March 3, 2022 - 3:10pm

If the Scottish Government thinks that their proposed reforms to the Gender Recognition Act will improve the lives of trans people, then it is utterly deluded.

The bill, published this morning, would offer us nothing more than the right to change the sex marker on our birth certificates without the need to provide any medical evidence. But at what cost? That medical evidence — a diagnosis of gender dysphoria from a consultant psychiatrist — is no barrier to people who need to protect their privacy after going through a meaningful transition.  But, crucially, it provides the checks and balances that have underpinned the trust and confidence that we used to take for granted.

Make no mistake, if women think that any man can change his legal sex just because he wants to, then they will close ranks against all of us, and they are right to do so. Six years ago, when self-identification first raised its head, I wrote:

The proposed law might require people in official positions to take trans people at their word, but it cannot regulate social groups that create their own boundaries.

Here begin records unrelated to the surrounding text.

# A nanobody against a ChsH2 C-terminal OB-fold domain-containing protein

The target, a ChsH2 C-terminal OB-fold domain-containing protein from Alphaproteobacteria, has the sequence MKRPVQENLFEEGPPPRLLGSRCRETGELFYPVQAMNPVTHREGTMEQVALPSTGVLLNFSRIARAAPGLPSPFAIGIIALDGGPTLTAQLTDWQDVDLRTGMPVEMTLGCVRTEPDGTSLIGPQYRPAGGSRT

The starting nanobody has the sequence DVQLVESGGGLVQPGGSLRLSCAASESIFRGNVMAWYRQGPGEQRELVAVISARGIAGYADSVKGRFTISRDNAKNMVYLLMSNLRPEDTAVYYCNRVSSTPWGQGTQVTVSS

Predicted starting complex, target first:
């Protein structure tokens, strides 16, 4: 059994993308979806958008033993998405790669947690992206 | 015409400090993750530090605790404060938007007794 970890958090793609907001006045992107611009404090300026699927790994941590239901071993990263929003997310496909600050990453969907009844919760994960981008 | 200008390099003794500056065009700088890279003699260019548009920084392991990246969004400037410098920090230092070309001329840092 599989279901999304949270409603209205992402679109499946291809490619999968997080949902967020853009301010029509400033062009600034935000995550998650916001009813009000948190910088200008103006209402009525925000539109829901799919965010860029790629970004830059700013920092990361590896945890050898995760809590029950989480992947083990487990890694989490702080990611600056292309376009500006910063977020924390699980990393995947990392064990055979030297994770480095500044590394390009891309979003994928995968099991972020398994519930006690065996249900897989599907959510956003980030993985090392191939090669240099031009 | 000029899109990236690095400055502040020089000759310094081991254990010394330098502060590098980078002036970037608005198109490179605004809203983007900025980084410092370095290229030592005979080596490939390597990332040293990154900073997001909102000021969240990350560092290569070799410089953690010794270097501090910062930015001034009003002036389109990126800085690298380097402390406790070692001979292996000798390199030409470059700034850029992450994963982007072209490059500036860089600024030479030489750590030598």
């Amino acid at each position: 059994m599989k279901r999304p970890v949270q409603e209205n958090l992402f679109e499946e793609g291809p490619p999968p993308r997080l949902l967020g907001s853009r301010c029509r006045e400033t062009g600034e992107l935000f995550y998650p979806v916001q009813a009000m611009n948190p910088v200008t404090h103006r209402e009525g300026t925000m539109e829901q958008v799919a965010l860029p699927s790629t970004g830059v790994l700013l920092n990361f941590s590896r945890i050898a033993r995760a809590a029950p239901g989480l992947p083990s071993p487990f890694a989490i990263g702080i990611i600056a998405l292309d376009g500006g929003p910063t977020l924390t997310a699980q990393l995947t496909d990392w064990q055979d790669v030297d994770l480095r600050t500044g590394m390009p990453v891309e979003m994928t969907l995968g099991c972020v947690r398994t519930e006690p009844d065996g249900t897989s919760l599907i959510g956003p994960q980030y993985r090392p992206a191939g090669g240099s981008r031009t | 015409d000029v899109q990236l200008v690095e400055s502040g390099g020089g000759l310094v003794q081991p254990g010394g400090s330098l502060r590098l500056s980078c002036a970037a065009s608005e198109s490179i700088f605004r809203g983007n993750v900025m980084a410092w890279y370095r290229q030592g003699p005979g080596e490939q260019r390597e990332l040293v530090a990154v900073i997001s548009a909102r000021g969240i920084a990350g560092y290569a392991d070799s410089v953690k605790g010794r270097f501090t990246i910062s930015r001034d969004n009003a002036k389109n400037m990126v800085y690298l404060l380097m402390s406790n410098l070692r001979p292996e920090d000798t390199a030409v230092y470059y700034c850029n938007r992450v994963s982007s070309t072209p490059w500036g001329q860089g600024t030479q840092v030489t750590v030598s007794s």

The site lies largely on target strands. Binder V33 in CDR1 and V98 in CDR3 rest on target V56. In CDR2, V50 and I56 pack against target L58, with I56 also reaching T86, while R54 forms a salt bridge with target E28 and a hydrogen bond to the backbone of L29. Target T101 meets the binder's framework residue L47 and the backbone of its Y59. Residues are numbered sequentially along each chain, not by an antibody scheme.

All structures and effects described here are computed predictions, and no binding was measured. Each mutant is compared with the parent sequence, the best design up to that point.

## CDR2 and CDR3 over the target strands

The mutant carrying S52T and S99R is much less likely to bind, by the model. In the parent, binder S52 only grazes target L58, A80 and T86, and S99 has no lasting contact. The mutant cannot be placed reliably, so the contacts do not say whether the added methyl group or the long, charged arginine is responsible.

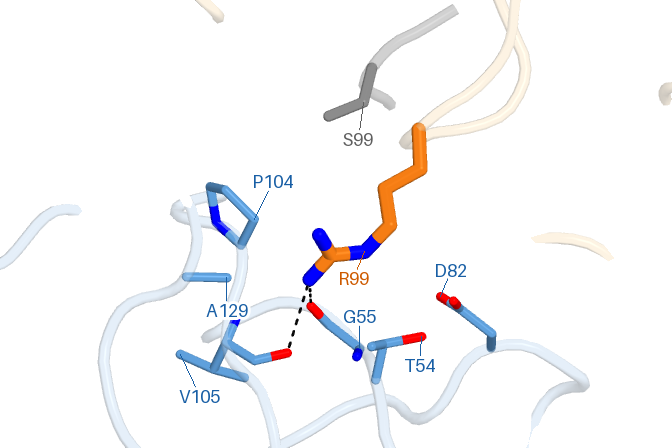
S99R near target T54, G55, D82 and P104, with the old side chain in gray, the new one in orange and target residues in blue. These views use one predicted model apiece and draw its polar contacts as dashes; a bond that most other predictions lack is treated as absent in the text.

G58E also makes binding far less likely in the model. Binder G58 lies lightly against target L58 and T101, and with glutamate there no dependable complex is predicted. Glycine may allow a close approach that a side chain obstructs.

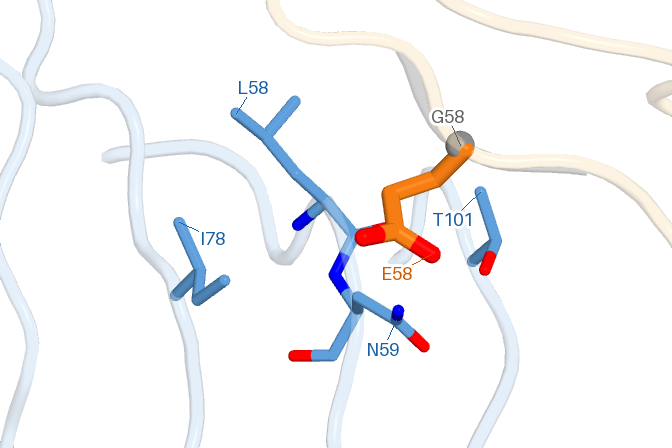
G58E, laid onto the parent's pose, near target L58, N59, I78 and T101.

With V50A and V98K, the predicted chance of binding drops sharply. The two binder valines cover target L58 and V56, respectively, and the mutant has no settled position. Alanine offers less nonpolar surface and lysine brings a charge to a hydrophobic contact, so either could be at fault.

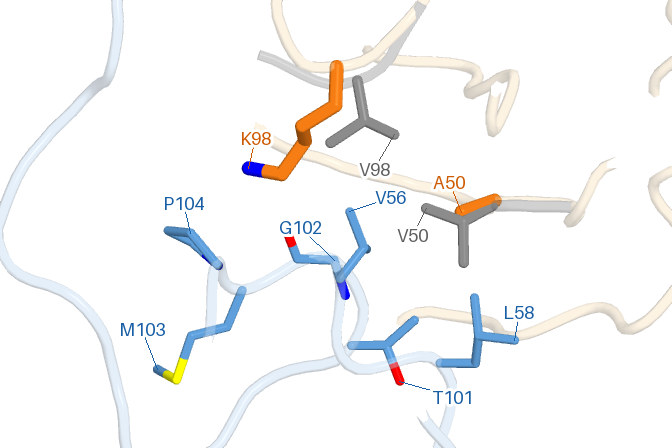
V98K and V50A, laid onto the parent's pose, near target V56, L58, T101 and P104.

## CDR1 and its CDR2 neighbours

Transwomen in particular may find that goodwill is replaced by suspicion should abusive men spot an opportunity to exploit women’s spaces and protections.
- Debbie Hayton

It stands to reason. Safeguarding weaknesses attract those looking for safeguarding weaknesses. And this bill introduces them. The campaign group, ForWomen Scotland, was succinct:

They are, apparently, willing to sacrifice women’s safety, set our rights back by decades, and reinforce the notion that being a woman is nothing more than a feeling or a costume.
- ForWomen Scotland

Sexism runs through this bill, but without speaking its name — literally. While the word gender appears 244 times, the word sex is absent. Sex and gender are not synonymous. Sex is rooted in biology — the material reality of our existence — and gender can mean whatever we want it to mean. But these distinctions are not reflected in the bill, which detaches the words ‘men’ and ’women’ from our biology. By demanding the need to live ‘in the acquired gender throughout the period of three months,’ the bill has reduced them to a social performance.

This is a bad bill that helps neither women nor trans people, but my greatest fear is the potential impact on children. Along with self-identification, the age limit would be reduced from 18 to 16. Children too young to consent to a tattoo are suddenly deemed capable of changing their legal sex. What does that tell them?

The bill is not yet a fait accompli — it still needs to be debated at Holyrood — and the Scottish government needs to be pressed for answers. Who told the Government that this proposal was a good idea, and why on earth did the Government believe them?


Debbie Hayton is a teacher and a transgender campaigner.